The required output is the exact run of lines in the listing below from the line holding "Every structure and" through the line holding "Binder Met38 leaned", with no pictures.

TASK DATA Block Start

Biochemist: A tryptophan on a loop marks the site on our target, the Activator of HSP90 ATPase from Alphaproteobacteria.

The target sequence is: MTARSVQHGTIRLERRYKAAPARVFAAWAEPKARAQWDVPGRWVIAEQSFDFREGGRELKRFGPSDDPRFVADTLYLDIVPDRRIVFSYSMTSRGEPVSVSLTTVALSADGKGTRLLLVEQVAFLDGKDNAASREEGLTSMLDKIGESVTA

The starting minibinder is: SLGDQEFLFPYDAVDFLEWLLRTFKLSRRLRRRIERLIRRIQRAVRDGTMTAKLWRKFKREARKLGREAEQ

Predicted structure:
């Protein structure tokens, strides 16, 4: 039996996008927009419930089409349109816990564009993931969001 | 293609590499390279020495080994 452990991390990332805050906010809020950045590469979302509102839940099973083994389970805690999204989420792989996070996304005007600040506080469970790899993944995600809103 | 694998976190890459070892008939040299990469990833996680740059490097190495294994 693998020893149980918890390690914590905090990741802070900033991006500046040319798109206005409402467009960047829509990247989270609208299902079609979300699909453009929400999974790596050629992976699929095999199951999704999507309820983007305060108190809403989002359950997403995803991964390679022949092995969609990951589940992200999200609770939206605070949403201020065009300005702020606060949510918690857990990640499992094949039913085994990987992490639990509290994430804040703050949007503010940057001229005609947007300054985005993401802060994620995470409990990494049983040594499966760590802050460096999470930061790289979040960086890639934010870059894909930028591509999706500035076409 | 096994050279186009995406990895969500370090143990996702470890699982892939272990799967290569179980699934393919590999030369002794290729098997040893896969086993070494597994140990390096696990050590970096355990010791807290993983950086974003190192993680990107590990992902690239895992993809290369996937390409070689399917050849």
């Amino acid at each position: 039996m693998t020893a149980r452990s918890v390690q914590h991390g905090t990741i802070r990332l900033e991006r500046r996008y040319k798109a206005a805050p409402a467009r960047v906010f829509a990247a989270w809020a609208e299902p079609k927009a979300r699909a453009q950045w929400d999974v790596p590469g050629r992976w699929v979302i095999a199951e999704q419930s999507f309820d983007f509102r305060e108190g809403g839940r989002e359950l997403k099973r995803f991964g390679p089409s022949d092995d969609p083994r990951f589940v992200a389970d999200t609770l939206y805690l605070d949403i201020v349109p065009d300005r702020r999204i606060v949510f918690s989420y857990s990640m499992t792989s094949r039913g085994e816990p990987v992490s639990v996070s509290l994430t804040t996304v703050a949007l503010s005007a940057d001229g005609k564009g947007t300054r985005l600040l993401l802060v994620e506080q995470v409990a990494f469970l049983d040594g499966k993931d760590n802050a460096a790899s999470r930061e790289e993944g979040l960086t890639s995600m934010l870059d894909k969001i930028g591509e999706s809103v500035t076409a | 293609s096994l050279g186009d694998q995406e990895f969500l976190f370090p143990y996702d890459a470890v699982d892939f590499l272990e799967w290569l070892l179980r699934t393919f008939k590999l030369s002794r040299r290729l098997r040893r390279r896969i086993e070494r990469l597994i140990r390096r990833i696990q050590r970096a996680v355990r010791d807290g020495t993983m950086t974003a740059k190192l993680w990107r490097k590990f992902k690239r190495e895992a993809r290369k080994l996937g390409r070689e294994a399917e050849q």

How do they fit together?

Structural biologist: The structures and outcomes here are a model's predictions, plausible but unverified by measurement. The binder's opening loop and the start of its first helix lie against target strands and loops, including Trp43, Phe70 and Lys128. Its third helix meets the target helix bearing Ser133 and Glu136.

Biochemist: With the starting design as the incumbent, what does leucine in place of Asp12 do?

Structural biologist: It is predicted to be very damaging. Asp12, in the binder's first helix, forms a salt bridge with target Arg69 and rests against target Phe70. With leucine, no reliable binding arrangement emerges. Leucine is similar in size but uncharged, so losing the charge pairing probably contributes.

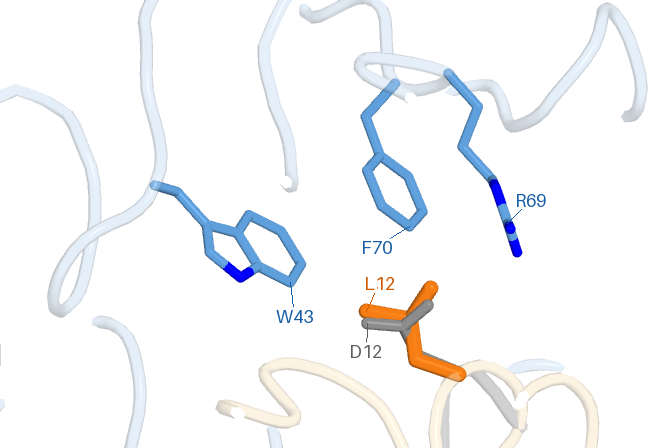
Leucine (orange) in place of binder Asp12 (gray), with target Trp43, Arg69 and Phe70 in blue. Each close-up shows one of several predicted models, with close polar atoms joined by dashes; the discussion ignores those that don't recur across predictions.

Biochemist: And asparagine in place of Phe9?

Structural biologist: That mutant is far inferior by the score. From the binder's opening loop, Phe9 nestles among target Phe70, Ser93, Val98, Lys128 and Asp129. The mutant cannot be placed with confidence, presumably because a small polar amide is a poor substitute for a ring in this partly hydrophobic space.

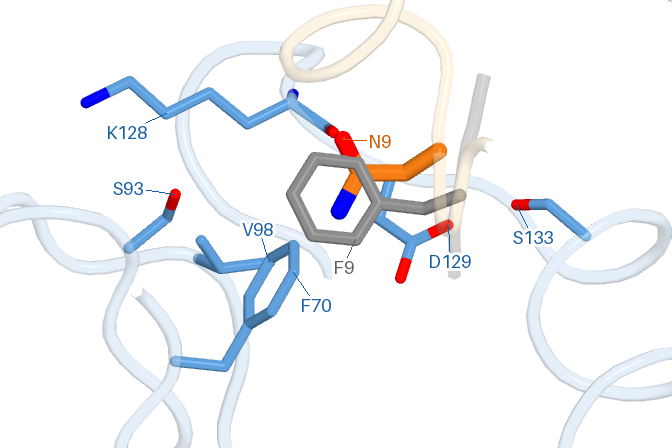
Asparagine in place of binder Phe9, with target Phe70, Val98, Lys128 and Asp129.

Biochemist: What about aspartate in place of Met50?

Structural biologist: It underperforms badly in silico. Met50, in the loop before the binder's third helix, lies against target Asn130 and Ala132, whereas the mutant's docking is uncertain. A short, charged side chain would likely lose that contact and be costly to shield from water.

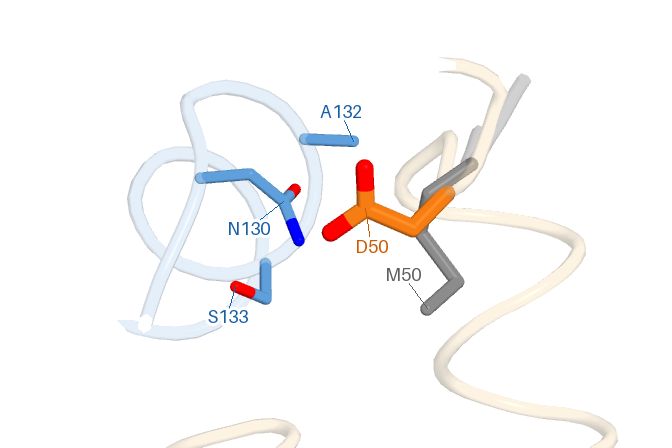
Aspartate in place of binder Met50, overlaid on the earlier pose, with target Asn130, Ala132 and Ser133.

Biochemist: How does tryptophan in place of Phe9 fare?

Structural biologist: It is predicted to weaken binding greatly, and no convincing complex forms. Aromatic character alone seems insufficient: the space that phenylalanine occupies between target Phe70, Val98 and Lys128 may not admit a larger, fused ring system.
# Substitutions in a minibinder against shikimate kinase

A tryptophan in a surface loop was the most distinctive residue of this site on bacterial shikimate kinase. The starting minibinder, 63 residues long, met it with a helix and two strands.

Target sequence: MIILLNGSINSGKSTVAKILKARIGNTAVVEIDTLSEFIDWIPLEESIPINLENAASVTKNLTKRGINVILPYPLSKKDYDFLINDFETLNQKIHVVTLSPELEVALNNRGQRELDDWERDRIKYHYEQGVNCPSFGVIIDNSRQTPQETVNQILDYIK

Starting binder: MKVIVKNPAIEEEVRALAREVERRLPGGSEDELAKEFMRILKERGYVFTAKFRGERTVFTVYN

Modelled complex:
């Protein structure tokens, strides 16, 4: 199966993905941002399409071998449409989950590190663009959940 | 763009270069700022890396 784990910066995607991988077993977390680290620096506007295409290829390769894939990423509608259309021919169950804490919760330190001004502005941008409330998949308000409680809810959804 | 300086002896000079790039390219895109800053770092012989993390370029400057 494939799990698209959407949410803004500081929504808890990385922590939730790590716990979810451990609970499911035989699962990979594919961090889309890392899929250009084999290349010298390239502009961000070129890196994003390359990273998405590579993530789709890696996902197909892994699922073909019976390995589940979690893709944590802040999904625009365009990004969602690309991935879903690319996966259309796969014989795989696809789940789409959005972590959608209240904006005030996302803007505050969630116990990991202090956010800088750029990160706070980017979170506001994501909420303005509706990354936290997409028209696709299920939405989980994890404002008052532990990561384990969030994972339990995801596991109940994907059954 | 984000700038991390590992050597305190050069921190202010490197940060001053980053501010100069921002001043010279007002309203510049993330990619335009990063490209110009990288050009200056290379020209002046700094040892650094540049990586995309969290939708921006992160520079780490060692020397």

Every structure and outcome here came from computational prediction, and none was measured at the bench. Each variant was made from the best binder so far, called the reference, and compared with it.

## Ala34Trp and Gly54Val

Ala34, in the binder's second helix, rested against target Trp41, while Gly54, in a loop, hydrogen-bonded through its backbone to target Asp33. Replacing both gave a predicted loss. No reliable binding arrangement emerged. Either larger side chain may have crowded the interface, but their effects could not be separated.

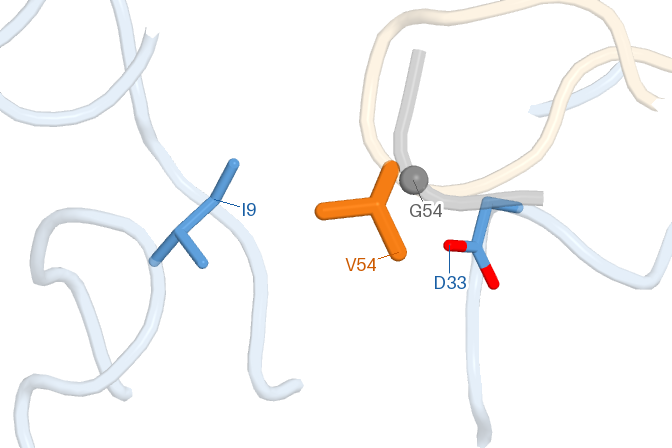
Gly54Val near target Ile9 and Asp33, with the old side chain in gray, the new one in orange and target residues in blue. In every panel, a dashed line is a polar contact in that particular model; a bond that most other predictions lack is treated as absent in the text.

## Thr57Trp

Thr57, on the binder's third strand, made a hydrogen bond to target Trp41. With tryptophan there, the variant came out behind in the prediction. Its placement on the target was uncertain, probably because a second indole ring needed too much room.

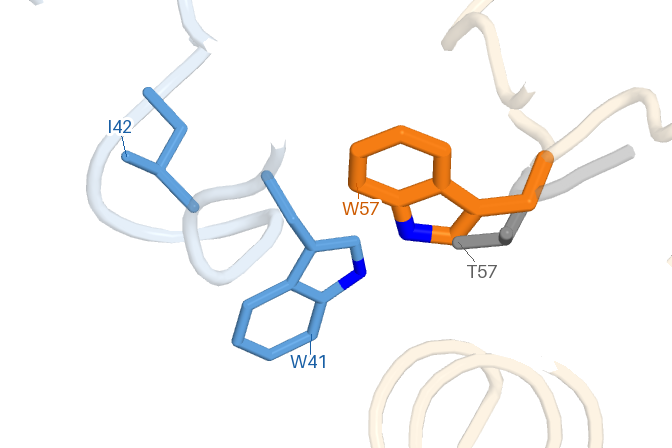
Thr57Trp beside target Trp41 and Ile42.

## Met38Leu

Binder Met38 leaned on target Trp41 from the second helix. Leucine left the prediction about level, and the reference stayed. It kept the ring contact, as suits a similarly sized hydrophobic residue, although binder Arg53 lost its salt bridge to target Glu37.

TASK DATA Block End
TASK DATA Block Start

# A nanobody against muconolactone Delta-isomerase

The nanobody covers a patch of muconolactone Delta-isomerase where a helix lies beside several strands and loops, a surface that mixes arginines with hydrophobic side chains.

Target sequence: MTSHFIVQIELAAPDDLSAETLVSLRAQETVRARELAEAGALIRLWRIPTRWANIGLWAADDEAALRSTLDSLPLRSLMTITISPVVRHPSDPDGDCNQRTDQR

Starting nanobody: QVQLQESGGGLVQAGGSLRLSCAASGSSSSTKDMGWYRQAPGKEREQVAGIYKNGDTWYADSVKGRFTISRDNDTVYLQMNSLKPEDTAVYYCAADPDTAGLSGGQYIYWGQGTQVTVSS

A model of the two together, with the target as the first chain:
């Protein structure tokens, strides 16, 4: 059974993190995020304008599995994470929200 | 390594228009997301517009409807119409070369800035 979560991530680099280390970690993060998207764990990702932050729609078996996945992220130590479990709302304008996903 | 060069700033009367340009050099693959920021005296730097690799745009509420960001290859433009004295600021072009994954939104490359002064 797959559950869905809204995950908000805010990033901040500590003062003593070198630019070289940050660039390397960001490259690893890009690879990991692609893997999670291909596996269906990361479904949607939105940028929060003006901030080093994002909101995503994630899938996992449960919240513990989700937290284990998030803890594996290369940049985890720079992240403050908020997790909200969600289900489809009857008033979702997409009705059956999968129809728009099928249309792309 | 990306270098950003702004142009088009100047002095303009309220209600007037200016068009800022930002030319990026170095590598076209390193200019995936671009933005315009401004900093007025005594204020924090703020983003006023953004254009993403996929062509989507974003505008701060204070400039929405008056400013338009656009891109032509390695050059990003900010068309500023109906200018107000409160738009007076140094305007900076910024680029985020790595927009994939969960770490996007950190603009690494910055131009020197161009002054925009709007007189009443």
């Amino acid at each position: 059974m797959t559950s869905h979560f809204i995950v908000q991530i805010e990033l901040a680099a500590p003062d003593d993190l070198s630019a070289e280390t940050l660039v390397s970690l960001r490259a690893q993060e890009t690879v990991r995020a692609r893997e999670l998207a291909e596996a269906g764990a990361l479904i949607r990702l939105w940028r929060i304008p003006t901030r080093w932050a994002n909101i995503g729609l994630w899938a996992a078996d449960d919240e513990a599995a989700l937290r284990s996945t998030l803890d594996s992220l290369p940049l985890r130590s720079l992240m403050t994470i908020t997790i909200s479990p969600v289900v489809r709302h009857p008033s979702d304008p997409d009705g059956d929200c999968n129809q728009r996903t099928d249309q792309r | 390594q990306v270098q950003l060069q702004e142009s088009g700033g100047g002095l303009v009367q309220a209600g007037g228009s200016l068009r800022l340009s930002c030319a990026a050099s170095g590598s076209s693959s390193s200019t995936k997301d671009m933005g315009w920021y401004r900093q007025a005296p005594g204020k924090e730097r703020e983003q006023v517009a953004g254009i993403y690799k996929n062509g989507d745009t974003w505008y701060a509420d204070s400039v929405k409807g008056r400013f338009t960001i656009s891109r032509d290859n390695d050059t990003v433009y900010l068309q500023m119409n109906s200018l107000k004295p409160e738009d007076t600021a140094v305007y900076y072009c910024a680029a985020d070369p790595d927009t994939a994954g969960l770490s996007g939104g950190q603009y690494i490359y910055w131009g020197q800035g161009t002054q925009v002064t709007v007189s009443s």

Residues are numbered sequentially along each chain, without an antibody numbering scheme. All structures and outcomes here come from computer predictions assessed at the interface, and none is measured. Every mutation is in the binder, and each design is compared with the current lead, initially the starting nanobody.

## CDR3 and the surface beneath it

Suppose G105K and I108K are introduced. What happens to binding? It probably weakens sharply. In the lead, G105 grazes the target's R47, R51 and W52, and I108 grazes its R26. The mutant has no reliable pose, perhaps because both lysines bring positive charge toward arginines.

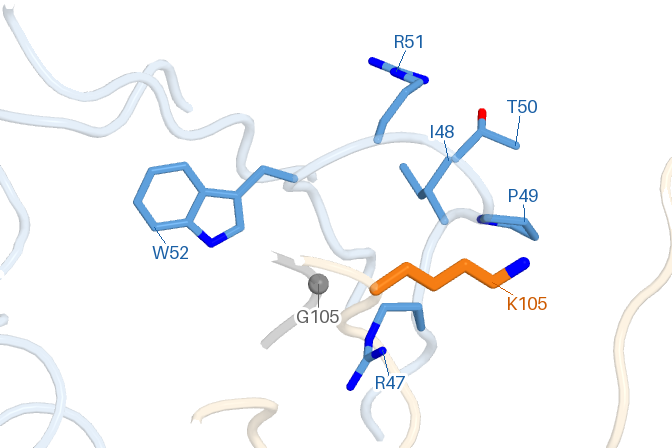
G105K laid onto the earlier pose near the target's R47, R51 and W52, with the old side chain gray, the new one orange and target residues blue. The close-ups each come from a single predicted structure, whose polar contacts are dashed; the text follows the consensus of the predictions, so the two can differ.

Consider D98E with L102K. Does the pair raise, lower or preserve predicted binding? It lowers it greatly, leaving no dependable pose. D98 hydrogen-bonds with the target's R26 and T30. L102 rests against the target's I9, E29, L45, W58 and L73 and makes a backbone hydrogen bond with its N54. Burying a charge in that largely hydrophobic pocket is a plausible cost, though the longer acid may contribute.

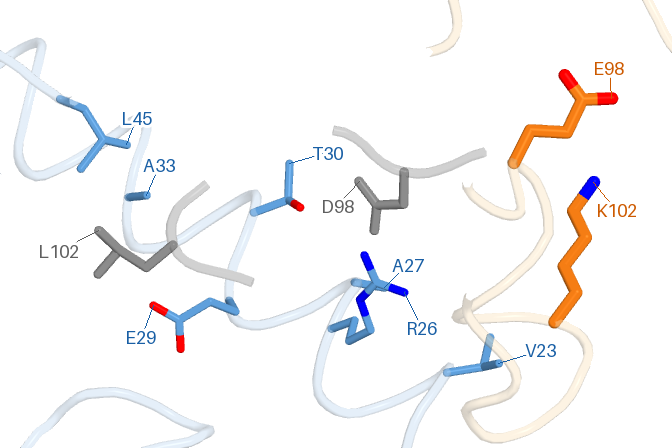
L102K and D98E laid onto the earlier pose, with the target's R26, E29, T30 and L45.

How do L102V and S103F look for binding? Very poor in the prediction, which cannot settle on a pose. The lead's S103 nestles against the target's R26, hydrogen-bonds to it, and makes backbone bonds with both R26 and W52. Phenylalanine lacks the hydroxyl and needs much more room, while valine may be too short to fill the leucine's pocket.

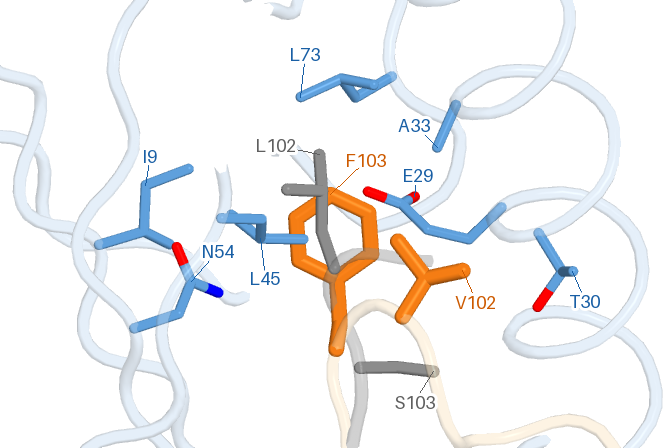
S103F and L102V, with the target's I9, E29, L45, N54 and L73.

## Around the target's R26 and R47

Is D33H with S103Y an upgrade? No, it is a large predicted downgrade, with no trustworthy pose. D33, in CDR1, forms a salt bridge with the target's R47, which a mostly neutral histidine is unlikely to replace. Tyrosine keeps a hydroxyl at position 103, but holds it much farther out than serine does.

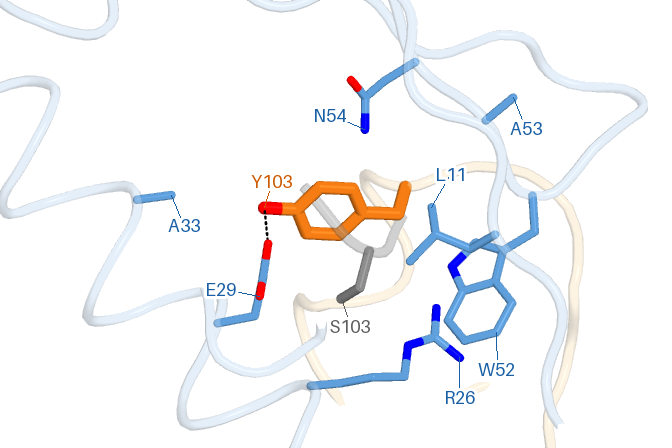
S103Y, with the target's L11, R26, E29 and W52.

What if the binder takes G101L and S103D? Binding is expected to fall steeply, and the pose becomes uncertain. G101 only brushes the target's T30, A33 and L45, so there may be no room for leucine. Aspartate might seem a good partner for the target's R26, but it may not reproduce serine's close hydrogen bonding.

TASK DATA Block End

:: YOUR RESPONSE ::
Every structure and outcome here came from computational prediction, and none was measured at the bench. Each variant was made from the best binder so far, called the reference, and compared with it.

## Ala34Trp and Gly54Val

Ala34, in the binder's second helix, rested against target Trp41, while Gly54, in a loop, hydrogen-bonded through its backbone to target Asp33. Replacing both gave a predicted loss. No reliable binding arrangement emerged. Either larger side chain may have crowded the interface, but their effects could not be separated.

Gly54Val near target Ile9 and Asp33, with the old side chain in gray, the new one in orange and target residues in blue. In every panel, a dashed line is a polar contact in that particular model; a bond that most other predictions lack is treated as absent in the text.

## Thr57Trp

Thr57, on the binder's third strand, made a hydrogen bond to target Trp41. With tryptophan there, the variant came out behind in the prediction. Its placement on the target was uncertain, probably because a second indole ring needed too much room.

Thr57Trp beside target Trp41 and Ile42.

## Met38Leu

Binder Met38 leaned on target Trp41 from the second helix. Leucine left the prediction about level, and the reference stayed. It kept the ring contact, as suits a similarly sized hydrophobic residue, although binder Arg53 lost its salt bridge to target Glu37.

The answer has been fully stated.